Montenegro: between wild and concrete

A beautiful country’s sad story of the race for growth and money.

Finding a travel destination can be both the most exciting and frustrating thing ever. I usually spend hours juggling between dozens of open tabs, my favourites being Google images and the Easy Jet website, and I always end up getting lost on Google Earth not finding the way out of Mongolia. Anyways, this year was quite different as I blindly followed the advice of an old Bosnian man I met in a youth hostel in Vienna (don’t ask….) . The place of all dreams had to be Montenegro.

Skadarsko Jezero, “the Blake Lake”, near the Albanian border ©Chloé Farand

The truth is, I had to double check where Montenegro was on the European map(on the Adriatic coast between Croatia and Albania), but that only increased my excitement: I was then certain to have chosen an unknown destination.

Montenegro, smaller than Wales, has only been independent from its mother Serbia since 2006. Its history is a succession of invasions, wars, alliances and a fragile equilibrium between autonomy and domination. A little googling revealed a beautiful turquoise sea, green valleys and barren mountains. The decision was quickly made: Montenegro would be my exotic European destination for the summer.

The Slav world is so incredibly different from what we are accustomed to in Western Europe that it only confirmed my thrill for Europe’s diversity. To start, the Cyrillic alphabet leaves your mouth open and soundless as you try to pronounce the name of the capital city. Thankfully, Montenegro, as part of its long term vision of joining the European Union, has made colossal efforts to increasingly introduce the use of the Latin alphabet.

Life is slow and calm. People contend themselves with very little.

Yet, very few people speak English, and those who do often blend it into a single “foreign language” which incorporates German, Italian and Russian flavours. Besides, all tourists are expected to understand “Montenegrin” – the official language since 2008 which is actually the equivalent to a Serbo-Croatian dialect.

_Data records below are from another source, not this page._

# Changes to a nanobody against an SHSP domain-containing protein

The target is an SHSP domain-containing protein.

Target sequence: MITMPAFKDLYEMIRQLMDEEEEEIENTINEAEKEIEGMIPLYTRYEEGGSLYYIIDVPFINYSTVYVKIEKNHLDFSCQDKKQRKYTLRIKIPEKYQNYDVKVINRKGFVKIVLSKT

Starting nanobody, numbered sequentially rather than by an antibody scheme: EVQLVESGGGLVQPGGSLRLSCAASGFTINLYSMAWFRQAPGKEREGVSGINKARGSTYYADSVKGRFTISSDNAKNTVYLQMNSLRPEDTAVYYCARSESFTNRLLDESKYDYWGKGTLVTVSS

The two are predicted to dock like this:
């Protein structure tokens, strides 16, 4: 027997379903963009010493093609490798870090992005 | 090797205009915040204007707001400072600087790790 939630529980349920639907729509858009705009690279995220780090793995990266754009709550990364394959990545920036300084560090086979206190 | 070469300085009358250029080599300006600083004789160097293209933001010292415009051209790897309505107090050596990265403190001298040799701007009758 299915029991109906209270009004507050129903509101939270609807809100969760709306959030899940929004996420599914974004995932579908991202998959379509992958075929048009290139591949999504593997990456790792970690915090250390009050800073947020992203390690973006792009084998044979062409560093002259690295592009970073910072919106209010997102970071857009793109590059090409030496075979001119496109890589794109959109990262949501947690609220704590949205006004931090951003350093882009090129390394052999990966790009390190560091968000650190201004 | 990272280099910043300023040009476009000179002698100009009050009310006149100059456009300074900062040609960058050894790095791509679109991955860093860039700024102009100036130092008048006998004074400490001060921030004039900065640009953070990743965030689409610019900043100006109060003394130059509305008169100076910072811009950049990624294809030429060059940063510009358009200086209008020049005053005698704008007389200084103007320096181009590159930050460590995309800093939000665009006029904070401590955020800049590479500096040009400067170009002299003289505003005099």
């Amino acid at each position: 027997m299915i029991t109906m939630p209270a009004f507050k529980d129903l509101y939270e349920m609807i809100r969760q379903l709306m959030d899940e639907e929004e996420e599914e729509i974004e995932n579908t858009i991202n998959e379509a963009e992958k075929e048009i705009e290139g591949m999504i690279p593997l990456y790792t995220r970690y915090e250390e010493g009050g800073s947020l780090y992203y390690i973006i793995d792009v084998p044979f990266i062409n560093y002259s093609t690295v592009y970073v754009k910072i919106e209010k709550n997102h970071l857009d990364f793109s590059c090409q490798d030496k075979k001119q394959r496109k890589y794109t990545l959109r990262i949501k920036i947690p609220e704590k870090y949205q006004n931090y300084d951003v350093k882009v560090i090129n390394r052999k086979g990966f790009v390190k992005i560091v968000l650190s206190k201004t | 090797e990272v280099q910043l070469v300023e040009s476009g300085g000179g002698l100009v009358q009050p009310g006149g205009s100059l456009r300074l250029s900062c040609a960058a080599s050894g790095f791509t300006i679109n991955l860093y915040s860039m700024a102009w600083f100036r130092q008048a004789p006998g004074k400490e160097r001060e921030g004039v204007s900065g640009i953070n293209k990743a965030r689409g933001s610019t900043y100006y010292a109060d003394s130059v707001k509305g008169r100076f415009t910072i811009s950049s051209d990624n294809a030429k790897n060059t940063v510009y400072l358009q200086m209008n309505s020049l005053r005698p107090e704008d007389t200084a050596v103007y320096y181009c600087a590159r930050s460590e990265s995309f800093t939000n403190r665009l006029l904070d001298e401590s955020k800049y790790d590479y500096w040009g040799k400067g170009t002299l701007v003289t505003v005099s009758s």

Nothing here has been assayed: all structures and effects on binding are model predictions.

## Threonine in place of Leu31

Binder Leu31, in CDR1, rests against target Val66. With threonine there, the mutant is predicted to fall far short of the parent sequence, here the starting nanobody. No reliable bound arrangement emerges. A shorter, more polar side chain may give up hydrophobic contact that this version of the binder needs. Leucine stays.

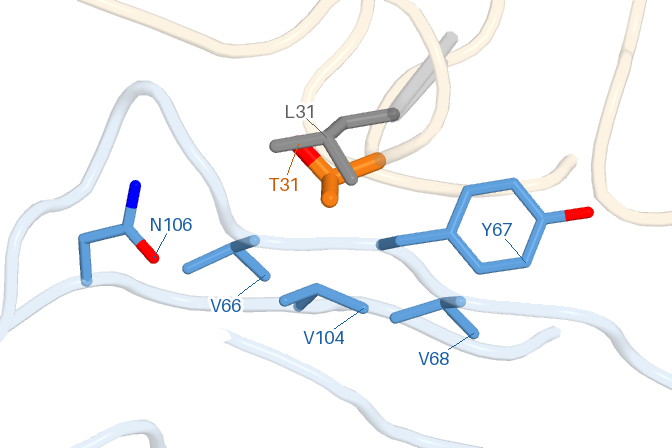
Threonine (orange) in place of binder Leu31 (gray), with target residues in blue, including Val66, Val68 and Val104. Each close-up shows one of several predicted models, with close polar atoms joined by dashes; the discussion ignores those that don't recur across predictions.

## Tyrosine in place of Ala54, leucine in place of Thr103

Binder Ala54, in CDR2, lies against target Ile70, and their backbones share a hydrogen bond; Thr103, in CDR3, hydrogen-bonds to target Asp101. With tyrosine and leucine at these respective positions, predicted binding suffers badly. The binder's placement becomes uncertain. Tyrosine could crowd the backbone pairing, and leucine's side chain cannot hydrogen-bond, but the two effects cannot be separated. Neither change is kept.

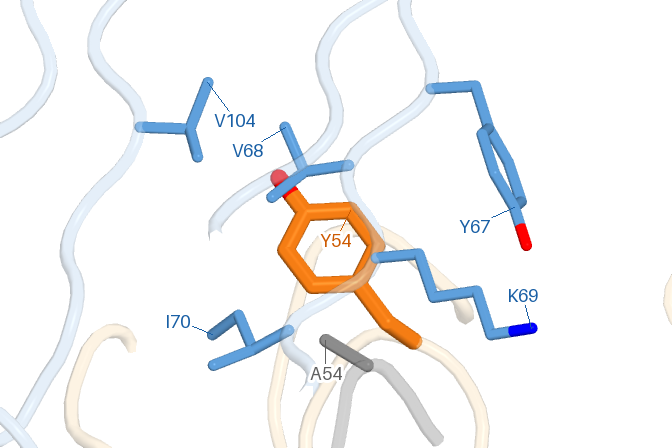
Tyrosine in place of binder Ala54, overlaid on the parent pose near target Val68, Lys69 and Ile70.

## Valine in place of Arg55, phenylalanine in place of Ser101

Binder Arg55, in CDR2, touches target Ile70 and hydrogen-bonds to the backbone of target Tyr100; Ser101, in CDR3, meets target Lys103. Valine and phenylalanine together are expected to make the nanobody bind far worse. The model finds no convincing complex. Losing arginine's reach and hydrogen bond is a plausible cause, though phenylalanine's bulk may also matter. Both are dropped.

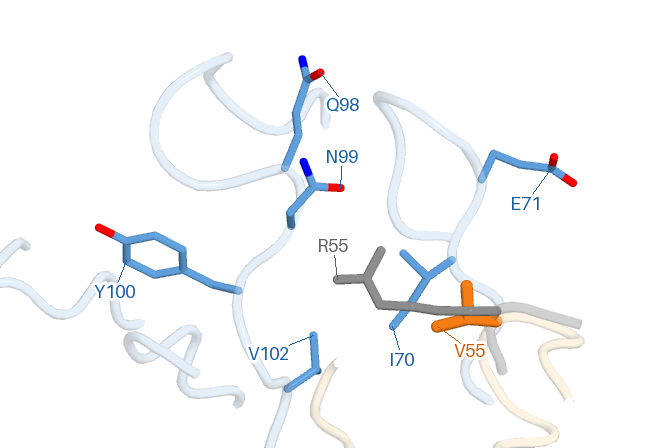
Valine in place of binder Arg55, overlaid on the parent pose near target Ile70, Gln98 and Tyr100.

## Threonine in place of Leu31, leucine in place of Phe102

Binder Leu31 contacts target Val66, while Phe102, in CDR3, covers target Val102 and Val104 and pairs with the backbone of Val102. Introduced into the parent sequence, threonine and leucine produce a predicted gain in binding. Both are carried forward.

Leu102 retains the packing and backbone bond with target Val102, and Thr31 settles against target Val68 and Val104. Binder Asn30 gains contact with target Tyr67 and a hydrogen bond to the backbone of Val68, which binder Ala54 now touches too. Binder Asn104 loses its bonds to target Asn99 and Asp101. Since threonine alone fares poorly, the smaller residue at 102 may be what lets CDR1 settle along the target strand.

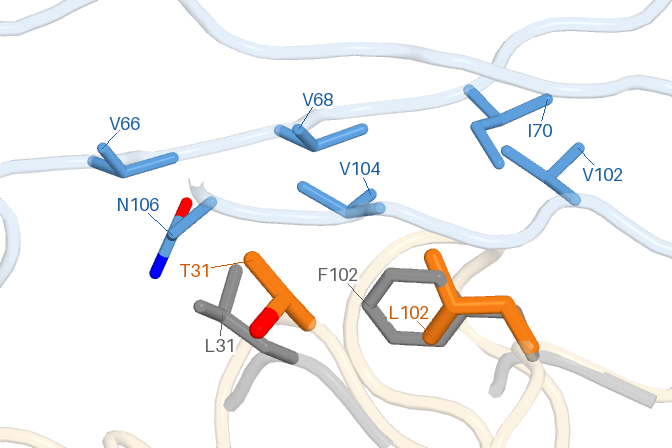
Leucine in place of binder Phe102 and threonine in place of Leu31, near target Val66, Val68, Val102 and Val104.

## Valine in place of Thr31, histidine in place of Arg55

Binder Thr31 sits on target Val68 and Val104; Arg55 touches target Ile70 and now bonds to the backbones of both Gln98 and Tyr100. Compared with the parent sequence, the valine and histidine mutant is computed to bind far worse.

Countless are the times I had to stand through a full Montenegrin conversation, not understanding a word, but nodding politely to the flow of sounds and exclamations. A few locals confirmed the assumption that was already on our minds: here, language has clearly become a political issue and epitomises the country’s divide between traditional Russian and Serbian ties and the new born influence of the EU.

Wooden huts in the Durmitor mountains, in the North of the country ©Chloé Farand

Although Montenegro is ranked by the UNas a “middle-income country”, in the hinterland where the mountains attain over 2100m of altitude, time seems to have stopped about thirty years ago. Abandoned villages and ramshackle houses are the reminders of past wars and devastating earthquakes.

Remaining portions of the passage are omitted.